Lou finds out that she got the job because Will has scared away all his other carers. And his mother wants him to be watched at all times because he has previously attempted suicide. Then Lou learns by accident that Will has gotten his parents to agree that in six months time they will take him to Switzerland where there is assisted suicide. Though sworn to secrecy by Will’s mother, Lou makes it her personal mission to try to make Will change his mind.
So as you can see, this is not the formula for a typical chick lit book and the publishers of this book may have done it a disservice trying to market it that way. I read this book in a day. I just couldn’t put it down. In the course of reading it, I learnt so much about what people who are quadriplegic go through. They have countless medical problems. Not to mention the mental anguish of going from able-bodied to life in a wheelchair. Even the problems they have going places when in a wheelchair and how they are treated by family, friends and wider society.

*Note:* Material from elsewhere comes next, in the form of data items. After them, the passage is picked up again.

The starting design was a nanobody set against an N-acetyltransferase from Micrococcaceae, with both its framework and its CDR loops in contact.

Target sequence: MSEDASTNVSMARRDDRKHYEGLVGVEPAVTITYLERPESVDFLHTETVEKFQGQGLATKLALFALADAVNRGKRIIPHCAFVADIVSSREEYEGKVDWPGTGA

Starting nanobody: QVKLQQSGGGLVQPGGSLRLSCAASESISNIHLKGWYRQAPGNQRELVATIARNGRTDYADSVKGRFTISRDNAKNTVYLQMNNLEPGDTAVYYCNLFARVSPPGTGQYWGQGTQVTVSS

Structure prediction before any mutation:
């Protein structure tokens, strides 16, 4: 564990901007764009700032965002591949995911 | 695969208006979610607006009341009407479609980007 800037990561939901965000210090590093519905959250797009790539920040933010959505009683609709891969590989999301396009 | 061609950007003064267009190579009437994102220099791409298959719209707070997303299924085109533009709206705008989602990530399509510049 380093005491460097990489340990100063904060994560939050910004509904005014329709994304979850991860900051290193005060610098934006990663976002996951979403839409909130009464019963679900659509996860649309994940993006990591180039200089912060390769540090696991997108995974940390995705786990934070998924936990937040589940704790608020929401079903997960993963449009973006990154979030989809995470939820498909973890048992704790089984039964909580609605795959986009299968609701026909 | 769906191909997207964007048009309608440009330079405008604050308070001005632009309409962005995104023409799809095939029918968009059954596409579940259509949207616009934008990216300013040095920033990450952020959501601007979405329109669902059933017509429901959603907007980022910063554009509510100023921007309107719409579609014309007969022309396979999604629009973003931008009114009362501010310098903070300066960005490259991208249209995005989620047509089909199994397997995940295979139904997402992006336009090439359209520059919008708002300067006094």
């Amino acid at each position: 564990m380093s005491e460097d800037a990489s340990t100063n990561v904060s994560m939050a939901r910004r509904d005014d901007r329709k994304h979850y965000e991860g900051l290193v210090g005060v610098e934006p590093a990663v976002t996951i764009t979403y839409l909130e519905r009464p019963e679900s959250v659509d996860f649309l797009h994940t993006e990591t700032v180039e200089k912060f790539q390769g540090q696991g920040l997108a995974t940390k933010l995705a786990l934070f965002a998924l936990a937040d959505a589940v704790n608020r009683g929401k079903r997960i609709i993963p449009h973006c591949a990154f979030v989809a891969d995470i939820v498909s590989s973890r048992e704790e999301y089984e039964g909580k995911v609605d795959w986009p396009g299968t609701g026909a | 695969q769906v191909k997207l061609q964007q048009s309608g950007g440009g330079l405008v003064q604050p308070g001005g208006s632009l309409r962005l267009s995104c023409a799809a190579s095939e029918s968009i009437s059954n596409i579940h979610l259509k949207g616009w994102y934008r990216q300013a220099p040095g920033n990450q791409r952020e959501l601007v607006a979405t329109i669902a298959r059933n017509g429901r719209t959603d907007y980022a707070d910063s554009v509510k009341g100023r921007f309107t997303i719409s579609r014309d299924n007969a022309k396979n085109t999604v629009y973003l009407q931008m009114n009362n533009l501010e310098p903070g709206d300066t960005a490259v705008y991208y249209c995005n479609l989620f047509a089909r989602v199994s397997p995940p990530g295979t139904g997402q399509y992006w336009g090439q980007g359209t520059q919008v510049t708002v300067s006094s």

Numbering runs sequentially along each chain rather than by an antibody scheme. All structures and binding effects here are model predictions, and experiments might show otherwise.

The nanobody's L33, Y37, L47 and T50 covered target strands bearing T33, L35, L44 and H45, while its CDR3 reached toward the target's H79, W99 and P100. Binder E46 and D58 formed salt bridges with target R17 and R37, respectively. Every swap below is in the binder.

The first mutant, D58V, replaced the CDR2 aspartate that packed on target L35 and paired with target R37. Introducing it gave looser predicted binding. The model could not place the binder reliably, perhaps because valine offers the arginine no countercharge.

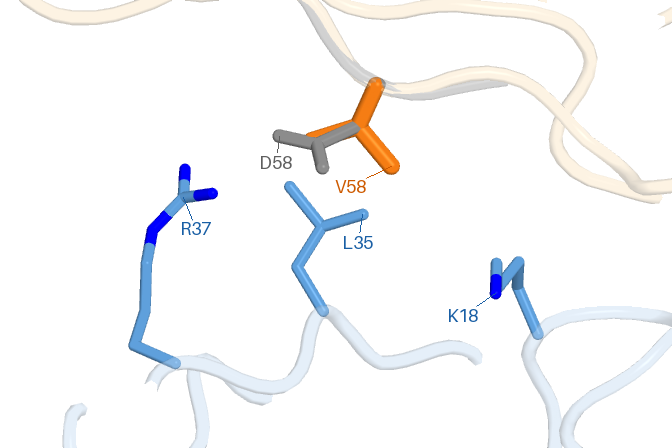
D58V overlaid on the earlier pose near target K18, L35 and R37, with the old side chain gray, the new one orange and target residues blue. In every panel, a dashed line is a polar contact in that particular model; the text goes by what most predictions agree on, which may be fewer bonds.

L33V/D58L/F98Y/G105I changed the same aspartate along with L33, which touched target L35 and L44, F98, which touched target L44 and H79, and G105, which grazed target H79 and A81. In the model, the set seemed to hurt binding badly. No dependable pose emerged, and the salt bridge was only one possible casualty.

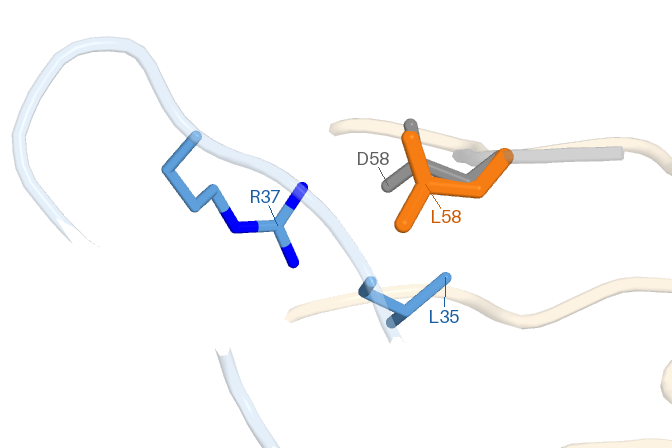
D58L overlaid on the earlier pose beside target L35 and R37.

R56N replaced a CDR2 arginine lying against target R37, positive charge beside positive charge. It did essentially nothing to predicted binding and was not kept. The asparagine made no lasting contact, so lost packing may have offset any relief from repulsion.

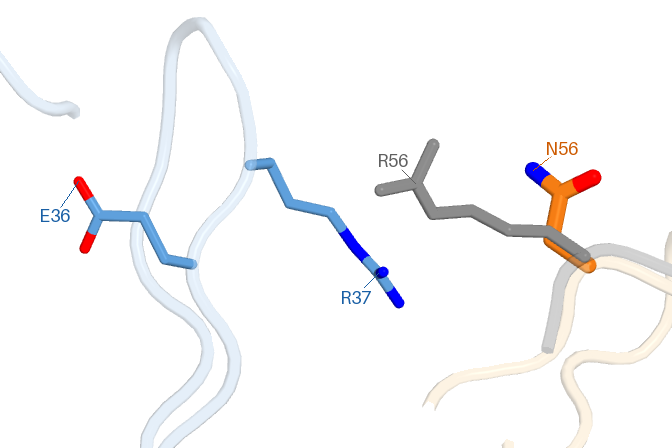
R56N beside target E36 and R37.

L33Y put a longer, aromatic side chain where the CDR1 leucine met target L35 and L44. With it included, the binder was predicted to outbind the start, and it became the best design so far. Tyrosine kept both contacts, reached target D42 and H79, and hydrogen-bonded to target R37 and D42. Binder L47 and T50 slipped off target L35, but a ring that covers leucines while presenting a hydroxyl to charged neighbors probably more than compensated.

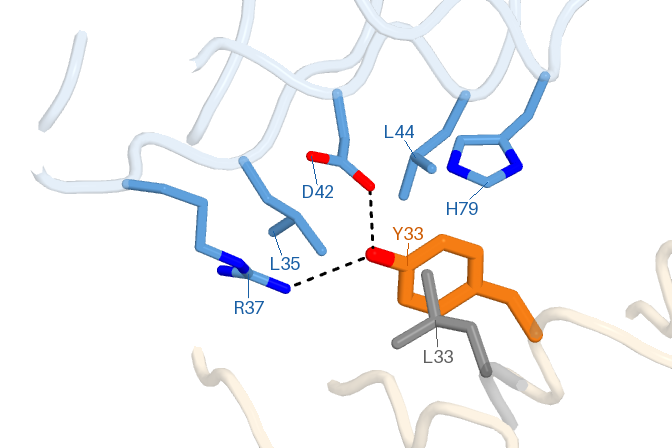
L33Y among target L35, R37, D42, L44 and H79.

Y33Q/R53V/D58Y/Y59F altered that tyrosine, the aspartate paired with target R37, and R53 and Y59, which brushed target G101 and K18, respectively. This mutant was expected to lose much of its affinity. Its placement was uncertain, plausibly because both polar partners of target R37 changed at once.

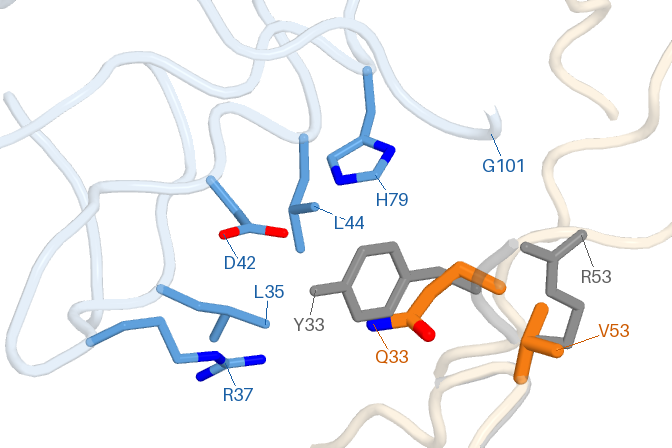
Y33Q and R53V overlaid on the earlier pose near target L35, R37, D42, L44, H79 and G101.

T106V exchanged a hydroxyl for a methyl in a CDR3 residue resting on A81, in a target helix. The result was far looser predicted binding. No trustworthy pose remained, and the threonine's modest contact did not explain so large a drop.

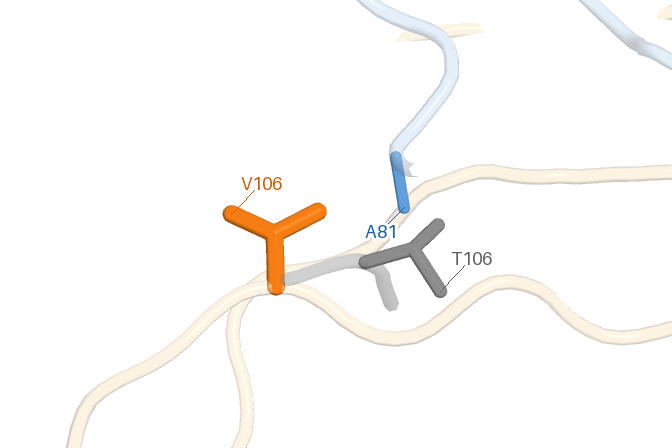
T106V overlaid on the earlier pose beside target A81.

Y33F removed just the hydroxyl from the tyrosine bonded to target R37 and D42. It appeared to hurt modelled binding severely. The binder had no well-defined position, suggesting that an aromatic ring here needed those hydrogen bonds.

But this story is not all about Lou trying to change Will. It’s also about Will trying to encourage a young woman who has no goals, has never gone outside her town, and is with a fitness mad boyfriend who doesn’t get her, to branch out in life – and live.
This book surprised me greatly. I got so much more than I thought I was going to get. It was not quite the light read I was after, but definitely worth reading. Now to look up some of the other books by Jojo Moyes …

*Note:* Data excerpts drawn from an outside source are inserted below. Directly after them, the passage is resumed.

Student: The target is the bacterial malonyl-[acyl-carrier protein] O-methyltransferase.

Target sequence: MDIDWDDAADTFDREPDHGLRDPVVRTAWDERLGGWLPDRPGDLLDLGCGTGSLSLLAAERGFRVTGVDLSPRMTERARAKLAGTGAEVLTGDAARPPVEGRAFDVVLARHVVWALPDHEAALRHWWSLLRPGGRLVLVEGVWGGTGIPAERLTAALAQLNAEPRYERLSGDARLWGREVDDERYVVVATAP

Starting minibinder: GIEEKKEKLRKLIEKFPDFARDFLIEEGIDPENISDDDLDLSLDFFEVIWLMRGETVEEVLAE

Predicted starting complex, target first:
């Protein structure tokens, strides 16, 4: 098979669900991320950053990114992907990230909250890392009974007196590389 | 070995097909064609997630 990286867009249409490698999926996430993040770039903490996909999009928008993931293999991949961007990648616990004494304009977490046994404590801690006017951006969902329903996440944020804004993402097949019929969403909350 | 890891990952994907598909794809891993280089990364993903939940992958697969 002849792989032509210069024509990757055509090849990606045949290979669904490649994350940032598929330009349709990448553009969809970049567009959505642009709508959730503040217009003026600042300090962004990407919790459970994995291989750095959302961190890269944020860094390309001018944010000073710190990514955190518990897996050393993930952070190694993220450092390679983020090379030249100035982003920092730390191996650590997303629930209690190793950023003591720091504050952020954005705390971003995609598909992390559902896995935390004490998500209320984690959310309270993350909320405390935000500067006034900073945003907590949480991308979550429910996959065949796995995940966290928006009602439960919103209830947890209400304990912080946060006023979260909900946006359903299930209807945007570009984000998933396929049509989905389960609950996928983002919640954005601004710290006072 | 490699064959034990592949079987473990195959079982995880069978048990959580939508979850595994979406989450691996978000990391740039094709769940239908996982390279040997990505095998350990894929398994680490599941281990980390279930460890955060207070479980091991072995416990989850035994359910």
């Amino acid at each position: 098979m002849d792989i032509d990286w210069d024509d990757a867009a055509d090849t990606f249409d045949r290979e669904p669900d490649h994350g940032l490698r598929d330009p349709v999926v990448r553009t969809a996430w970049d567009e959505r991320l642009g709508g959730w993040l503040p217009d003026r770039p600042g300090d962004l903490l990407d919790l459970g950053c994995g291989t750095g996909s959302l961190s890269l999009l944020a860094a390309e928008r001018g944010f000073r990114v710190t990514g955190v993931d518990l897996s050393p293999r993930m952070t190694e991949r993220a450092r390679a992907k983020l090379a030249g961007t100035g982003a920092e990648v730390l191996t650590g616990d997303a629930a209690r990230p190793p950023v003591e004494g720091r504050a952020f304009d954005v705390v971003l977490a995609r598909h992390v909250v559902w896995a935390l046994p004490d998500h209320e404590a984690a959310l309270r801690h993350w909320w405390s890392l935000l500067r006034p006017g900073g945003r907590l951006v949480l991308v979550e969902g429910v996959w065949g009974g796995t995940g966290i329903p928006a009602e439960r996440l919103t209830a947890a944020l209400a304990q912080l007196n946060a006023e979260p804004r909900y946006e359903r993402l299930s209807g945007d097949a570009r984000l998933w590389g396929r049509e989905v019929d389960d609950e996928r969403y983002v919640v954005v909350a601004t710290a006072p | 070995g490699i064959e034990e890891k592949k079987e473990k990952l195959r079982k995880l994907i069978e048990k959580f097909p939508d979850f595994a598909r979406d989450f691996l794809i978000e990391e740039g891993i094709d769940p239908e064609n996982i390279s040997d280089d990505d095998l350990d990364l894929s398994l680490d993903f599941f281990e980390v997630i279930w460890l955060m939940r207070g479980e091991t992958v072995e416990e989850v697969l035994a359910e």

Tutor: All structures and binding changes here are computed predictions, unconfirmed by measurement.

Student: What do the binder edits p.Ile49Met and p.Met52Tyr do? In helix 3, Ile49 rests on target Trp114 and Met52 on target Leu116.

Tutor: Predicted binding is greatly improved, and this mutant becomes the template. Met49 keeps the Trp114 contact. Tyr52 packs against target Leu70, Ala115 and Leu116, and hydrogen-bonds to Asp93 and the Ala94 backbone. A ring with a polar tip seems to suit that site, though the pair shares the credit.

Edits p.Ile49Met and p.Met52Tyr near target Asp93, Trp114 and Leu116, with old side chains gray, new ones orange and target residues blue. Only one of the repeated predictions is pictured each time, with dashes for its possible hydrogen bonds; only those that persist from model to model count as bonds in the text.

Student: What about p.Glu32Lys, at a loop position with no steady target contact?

I don’t really know what made me choose Jane Eyre Laid Bareby Eve Sinclair to read. I saw it when scrolling through a list of e-books on Amazon and bought it on impulse because I love the book Jane Eyre by Charlotte Bronte and wanted to see what the “naughty” version of it was like. I thought it could be interesting. I thought wrong. But I can’t say I wasn’t warned. A quick look at reviews posted on goodreads showed that those who disliked it did so with a passion bordering on venomous. Still, I thought I would give it a go.
Basically, this book is the fantastic classic Jane Eyre with random sex thrown in – and not even good sex. It was cringe-worthy. The parts I liked best were the parts closest to passages from the original book. I flicked quickly through this book just so I could get it over and done with. And don’t even get me started on the terrible ending …
I’ve come to the conclusion that classics are classics for a reason – because they are pretty much the perfect read in their original form. To cut them up, and inject gratuitous raunchiness into them that in no way enhances the original story, could be seen as a form of sacrilege. It just made me appreciate how much more passionate the original Jane Eyre story was because of what it hinted at but didn’t say. Less truly is more and it was more powerful for me when the passion between Mr Rochester and Jane Eyre was implied rather than outlined in kinky detail. Was it really necessary to learn that Jane and the other girls at the orphanage she grew up in were “very close” friends?
If you haven’t read Jane Eyre by Charlotte Bronte then perhaps give this a read – but if you have read the classic then this may really, really annoy you. Its probably best not to bother with this version that adds sex parties, sex toys from Japan and servants going at it like rabbits to a classic. What next Fifty Shades of Darcy? Sensual and Sensuality? Whipping Heights? Alice gets it on in wonderland? Kinkyrella? Pokemehontas? Hmm … on second thought maybe I should jump on the bandwagon and write me an e-book!